Chris Froome and stage win Tom Dumoulin put down flowers as a mark of respect to the victims of the attack in Nice, joined by Adam Yates, Thomas de Gendt and Peter Sagan. Photograph: Peter Dejong/ AP

This was a brutal exam of strength and not without its hazards. Dumoulin came close to crash, as did Bardet and Quintana, who miscalculated the same left-hand corner. The first mound reared straight up from the start and was followed by a relatively sheltered section through trees along a plateau before a technical series of twistings and turns down into the Ardche gorge, where Dumoulin and Froome were clocked at 110 kph, before climbing again to the finish.

The hills were one factor, but the main issue was the same strong northerly gust that had rent the race to shreds the previous two days. At days producing gusts that built it was difficult to stand steadily, it blew against the riders on the first and final hills, across their trajectory for much of the middle section before moving somewhat behind. That built the choice of equipment a gamble: whether to opt for solid disc wheels at the rear in the knowledge they would be faster but that they may well act as a sail in the crosswinds and cause the bike to feeling unstable; or to use somewhat slower but most secure spoked wheels.

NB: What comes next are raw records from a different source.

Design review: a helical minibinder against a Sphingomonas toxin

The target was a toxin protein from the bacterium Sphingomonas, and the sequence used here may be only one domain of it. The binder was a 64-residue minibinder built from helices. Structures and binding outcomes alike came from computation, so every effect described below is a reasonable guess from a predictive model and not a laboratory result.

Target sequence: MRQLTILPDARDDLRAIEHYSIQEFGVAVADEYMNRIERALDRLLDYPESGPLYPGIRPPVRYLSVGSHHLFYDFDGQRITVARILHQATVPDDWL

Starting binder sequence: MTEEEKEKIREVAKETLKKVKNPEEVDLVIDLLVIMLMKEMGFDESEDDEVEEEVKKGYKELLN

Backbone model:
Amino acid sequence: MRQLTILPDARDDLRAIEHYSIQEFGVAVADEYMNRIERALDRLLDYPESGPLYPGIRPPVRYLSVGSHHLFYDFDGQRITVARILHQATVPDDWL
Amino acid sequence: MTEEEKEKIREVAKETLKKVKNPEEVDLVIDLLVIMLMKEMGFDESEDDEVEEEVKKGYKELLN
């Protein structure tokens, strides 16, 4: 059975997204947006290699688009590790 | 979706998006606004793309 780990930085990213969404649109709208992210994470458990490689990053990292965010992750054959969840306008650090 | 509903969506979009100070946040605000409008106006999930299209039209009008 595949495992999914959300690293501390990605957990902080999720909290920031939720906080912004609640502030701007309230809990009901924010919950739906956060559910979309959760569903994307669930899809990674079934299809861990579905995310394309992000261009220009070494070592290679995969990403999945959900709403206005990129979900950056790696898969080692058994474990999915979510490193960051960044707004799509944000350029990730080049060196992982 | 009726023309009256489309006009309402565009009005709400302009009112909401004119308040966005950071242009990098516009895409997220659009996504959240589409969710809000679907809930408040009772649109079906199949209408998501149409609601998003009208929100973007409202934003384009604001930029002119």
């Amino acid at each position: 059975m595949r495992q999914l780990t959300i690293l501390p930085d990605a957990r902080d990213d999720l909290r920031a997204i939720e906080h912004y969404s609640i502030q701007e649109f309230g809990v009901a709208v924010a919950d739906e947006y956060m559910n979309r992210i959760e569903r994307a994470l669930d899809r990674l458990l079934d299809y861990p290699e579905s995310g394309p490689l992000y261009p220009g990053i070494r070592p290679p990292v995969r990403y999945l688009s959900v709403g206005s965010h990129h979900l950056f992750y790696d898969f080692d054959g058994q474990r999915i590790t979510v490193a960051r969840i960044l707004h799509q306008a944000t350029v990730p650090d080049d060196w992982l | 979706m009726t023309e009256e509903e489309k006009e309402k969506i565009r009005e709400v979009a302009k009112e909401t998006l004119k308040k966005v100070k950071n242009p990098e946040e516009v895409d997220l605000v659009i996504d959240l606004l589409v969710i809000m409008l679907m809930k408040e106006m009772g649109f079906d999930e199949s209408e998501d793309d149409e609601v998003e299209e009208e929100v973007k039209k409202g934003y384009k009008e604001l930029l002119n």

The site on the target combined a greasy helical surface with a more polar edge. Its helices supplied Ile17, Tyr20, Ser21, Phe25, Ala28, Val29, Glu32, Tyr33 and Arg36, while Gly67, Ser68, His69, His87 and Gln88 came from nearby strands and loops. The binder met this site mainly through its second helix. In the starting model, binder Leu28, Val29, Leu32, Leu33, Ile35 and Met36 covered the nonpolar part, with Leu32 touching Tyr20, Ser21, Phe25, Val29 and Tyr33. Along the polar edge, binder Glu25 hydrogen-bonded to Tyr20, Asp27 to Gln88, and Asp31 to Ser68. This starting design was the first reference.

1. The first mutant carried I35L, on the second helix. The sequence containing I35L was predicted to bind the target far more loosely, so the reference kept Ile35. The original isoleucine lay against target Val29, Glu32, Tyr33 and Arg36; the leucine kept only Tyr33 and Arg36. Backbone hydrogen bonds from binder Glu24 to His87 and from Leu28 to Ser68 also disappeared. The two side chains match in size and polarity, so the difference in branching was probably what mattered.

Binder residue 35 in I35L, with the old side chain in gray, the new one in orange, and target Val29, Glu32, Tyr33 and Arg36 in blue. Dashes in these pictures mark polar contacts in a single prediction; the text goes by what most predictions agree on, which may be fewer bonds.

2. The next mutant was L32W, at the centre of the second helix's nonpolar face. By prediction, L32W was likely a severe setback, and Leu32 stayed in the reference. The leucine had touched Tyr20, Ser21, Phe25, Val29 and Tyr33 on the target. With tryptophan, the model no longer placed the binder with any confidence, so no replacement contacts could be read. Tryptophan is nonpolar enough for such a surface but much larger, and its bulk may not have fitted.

There were casualties even beforehand, with Thibaut Pinot retiring though illness and Simon Gerrans unable to continue after transgressing his collarbone en route to Mont Ventoux.

Froome and co will pedal northwards on Saturday at quite what speed is in the lap of the wind gods as this breeze will be in their faces for what should be a sprint stage where such as Mark Cavendish and Dan McLay will do battle before the next major exam, Sundays strenuous stage through the Alpine foothills, with the super-category climbing of the Grand Colombier. After that the Alps beckon and the Tour is now Froomes to lose.